Capão do Leão by Alice |
Desembarcou do ônibus sentindo a tontura dos viajantes.
Horas de balanço constante, acelera e freia, sobe e desce, motor que ronca numa
constante e gente que por vezes grita e sussurra. O calor e o frio se misturam
dentro do espaço acondicionado sem ar. Cheiros e aromas peculiares o rodearam
por tanto tempo que nem sabe mais qual é o seu odor próprio. As luzes das
cidades, por vezes brancas e amarelas fundem-se com o neon das placas e
outdoors, ele viu todas as modernidades de um letreiro animado com alguns leds
queimados. Sentiu fome e enjoo, dormiu e acordou, babou, tossiu, soluçou e até
roncou.
Quando toca o tênis surrado e sujo no solo, após descer o
último degrau do carro, ainda com a mão nos óculos escuros e tentando
aclimatar-se, ele pensa no que deve fazer. Olhando em volta, mas sem poder ver
com nitidez, como uma cena soturna,
aproxima-se do bagageiro e entregando seu ticket resgata toda sua história dos
porões do coletivo. Pisa em uma poça de água negra, mais óleo do que água,
sujando ainda mais os cadarços longos do All Star outrora azul. Cobras e
lagartos escoam em sua mente, enquanto a boca apenas murmura sons
indecifráveis.
Tudo bem! Agora, já munido de tudo que é seu, o estômago e a
bexiga chamam a atenção com insistência e urgência, mas, dentro da carteira de
couro carcomida pelo tempo e o roçar do bolso traseiro da calça indica um
grande problema. Um sanduíche de mortadela prensado ou um banheiro limpo? O
sanduíche e um fechar de olhos no banheirinho da lanchonete, foi a sábia
escolha. As cobras e lagartos transformam-se em crocodilos e dragões ao
perceber o rolo de papel zerado. Sai do estabelecimento usando seus calçados
sem as meias, afinal...
Com parte de suas energias renovadas e uma certa medida de
satisfação estampada no rosto ele arrisca uma caminhada pelas ruas da nova
cidade. Lojas, pessoas, bueiros e carros, tudo exatamente igual ao que ele já
havia visto em todas as outras. Tudo estava lá, os cães, os táxis, as promoções
e os ambulante, até mesmo os vendedores de perdão e os pedintes de compaixão.

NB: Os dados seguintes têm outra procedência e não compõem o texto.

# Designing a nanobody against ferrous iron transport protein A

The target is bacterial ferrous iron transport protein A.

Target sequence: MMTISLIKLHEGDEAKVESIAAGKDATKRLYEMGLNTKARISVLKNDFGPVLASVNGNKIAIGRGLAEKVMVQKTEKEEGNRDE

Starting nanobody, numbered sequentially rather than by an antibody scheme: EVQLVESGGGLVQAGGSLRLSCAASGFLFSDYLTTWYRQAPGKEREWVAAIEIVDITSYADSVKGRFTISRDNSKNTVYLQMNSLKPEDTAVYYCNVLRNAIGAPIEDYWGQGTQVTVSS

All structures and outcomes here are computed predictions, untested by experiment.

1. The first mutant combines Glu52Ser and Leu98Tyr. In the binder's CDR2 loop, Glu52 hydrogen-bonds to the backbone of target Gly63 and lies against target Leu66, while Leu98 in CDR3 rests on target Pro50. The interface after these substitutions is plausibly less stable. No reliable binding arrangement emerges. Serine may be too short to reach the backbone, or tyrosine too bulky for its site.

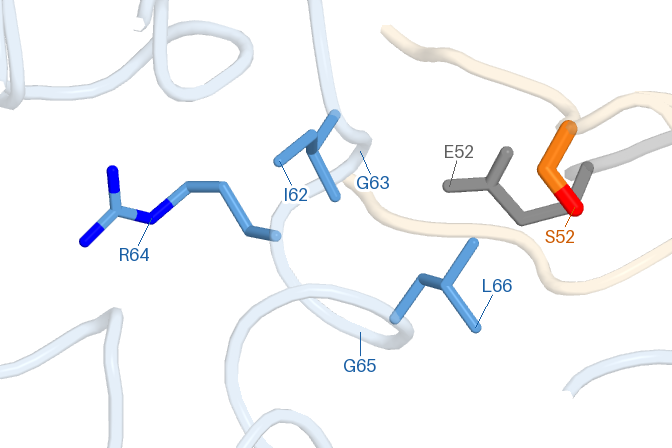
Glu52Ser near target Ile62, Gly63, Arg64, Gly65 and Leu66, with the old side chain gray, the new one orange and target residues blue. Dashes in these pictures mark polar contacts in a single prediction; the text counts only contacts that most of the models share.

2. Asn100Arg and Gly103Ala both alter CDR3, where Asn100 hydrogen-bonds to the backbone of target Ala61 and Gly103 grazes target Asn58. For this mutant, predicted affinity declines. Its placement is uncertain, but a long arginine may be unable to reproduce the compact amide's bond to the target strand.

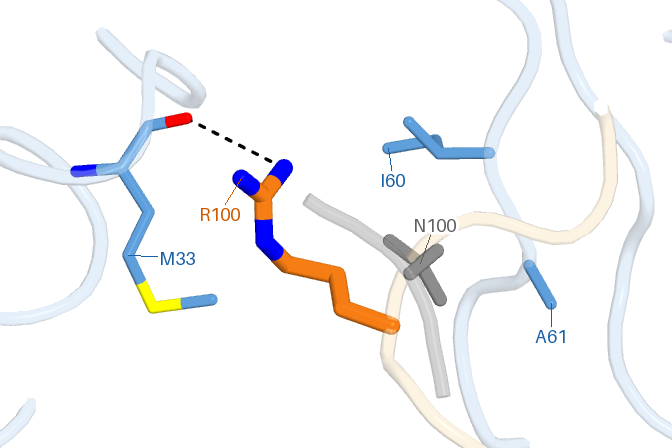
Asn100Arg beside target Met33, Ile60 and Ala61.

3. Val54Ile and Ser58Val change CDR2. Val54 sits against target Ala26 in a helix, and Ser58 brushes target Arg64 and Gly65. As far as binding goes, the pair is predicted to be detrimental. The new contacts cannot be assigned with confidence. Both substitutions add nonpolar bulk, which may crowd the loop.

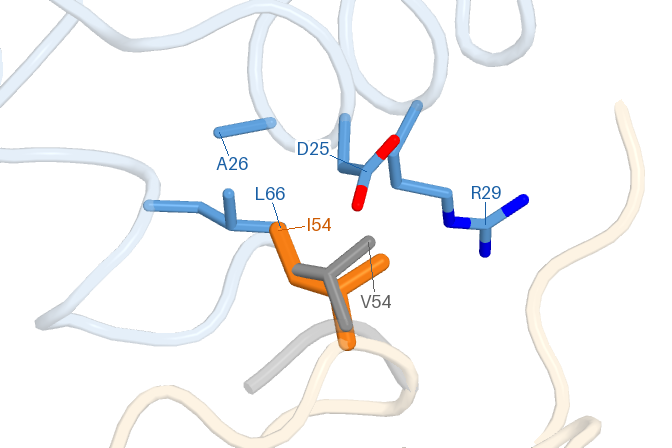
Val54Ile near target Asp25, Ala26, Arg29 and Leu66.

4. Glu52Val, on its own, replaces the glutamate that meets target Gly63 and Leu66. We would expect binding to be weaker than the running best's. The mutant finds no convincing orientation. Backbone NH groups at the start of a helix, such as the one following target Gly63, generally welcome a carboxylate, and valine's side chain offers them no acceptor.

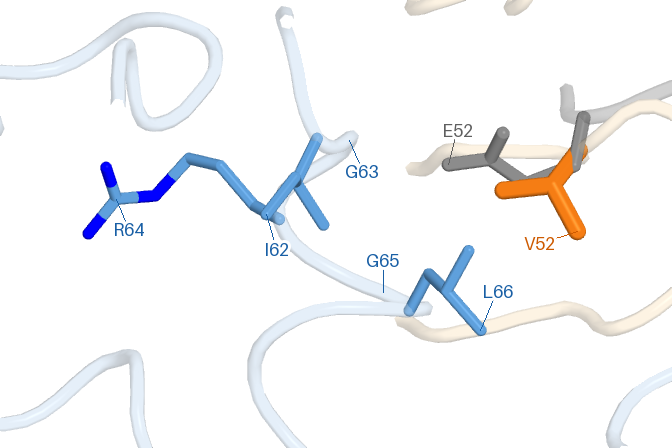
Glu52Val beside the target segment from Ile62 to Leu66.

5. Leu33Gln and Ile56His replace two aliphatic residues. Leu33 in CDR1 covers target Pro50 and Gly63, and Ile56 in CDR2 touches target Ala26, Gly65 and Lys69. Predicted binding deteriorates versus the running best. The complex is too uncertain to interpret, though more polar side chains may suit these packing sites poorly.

Nada mudou, talvez as cores e o tamanho das formas. O Sol é o mesmo e sua
sombra continua igual.
Porém, existe algo que ele anseia e necessita, e isto está
bem ali diante de si. Inspira profundamente o ar puro da cidadezinha de
interior e mantém a sua própria resolução. Ele decidiu procurar a felicidade e
não permitir mais que as barreiras o impeça de encontrar o que tanto persegue.
Hoje ele está convicto de que pode superar qualquer coisa e quer fazer sua vida
dar certo. Percebeu que depende de quem ele é ou quer ser para atingir seus
objetivos. Como ele ouviu e viu tantas
vezes nas frases de agendas infantil e femininas o que importa é SER FELIZ.
Então, ele sente o calor de uma aproximação familiar, seus
olhos são cobertos por mãos delicadas e macias, o perfume envolvente e sedutor
tomam de assalto seus pensamentos e todo seu corpo arrepia. Sua boca sorri
junto com sua alma, o coração dispara em êxtase. Desprende-se de sua mochila e
prepara seu universo inteiro para abraçar a sua felicidade e aconchegar-se em
seus cabelos. Levanta os óculos e focaliza a única coisa que desejava ver há
muito tempo.
Ele encontrou o seu caminho, seu lar e agora seguirá junto a
ele, lado a lado. Não precisará mais andar sacolejando pelas estradas
solitárias. A viagem será sempre agradável apesar dos problemas, porque agora
ele encontrou dentro de si o seu amor.